Berghaus schwieg, im Innern seltsam erschüttert. Er verbarg nicht seine Bewegung, als er vor den Kosakenoffizier hintrat, ihn eine Weile tränenden Auges anschaute, den Arm um ihn legte, und ihn wie einen Bruder auf die Wange küßte.

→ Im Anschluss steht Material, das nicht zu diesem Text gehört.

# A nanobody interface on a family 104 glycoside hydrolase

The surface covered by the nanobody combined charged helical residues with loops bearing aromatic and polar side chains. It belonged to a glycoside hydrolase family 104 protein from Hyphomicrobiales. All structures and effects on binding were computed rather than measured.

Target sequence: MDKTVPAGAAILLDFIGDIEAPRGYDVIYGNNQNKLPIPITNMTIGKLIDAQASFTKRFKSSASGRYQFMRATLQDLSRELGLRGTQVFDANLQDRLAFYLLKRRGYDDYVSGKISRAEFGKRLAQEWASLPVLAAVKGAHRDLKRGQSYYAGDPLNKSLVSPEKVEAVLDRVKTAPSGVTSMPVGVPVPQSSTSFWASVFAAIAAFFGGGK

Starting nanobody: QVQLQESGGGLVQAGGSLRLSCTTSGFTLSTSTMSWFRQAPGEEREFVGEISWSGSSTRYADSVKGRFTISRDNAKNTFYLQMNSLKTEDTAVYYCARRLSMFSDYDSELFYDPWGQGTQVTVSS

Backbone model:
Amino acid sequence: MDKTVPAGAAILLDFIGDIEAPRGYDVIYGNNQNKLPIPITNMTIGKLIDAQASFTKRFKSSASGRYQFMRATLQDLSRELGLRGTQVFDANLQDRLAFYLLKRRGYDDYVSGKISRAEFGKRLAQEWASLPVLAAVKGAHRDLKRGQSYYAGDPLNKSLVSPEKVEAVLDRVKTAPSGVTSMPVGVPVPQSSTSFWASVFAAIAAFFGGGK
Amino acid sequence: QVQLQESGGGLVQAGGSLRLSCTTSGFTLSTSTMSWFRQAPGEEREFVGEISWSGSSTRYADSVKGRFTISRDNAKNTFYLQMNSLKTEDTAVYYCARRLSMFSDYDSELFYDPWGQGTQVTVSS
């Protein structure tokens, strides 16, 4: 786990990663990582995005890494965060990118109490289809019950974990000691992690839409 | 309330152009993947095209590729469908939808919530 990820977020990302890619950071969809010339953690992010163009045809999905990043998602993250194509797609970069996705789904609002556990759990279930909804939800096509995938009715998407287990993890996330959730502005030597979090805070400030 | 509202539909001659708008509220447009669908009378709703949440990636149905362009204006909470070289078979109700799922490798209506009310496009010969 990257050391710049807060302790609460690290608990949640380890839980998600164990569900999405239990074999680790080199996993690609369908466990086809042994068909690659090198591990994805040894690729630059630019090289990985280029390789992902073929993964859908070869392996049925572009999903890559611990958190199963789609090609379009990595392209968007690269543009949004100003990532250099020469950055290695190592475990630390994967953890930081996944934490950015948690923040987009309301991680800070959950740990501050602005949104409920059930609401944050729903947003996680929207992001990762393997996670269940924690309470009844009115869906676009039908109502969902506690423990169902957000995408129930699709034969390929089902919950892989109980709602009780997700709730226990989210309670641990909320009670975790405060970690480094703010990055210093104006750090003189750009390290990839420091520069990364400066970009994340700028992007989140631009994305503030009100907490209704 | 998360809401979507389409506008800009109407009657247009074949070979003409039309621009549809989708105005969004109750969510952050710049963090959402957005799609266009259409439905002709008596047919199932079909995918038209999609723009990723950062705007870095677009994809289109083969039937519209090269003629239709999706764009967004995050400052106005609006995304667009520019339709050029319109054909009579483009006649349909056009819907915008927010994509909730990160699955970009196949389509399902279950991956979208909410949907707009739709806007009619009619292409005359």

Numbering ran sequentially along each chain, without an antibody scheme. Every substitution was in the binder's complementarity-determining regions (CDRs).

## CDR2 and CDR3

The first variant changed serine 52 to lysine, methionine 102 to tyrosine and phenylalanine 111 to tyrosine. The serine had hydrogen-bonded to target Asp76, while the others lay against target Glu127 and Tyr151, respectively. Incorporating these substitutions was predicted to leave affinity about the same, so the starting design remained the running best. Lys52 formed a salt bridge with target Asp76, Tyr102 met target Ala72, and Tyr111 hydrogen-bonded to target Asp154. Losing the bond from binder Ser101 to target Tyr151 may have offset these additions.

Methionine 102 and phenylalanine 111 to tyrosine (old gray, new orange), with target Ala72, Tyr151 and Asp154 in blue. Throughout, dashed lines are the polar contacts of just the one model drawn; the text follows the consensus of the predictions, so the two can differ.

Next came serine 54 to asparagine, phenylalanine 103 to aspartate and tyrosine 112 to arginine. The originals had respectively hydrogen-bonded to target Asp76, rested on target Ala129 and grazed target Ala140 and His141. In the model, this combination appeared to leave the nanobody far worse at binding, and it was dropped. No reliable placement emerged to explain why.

»Vielleicht werde ich Euch nie begreifen.«

Sickingen und Tulle kamen aus dem Keller zurück, sie brachten einen Krug Deidesheimer Kieselberg, das Edelste, was im Keller lag, und nur für feierliche Stunden bestimmt. Berghaus bedeutete dem Kellermeister, er möchte die Gläser füllen, denn es sei in Wahrheit eine feierliche Stunde, und sie sei wohl wert, daß man sie kröne durch den Genuß dieses seltenen Gewächses der Heimat. Als sie die Gläser zum Trinken hoben, stehend und vom gelben Licht der Kerzen spukhaft umschwelt, hörten sie Hufgeklapper.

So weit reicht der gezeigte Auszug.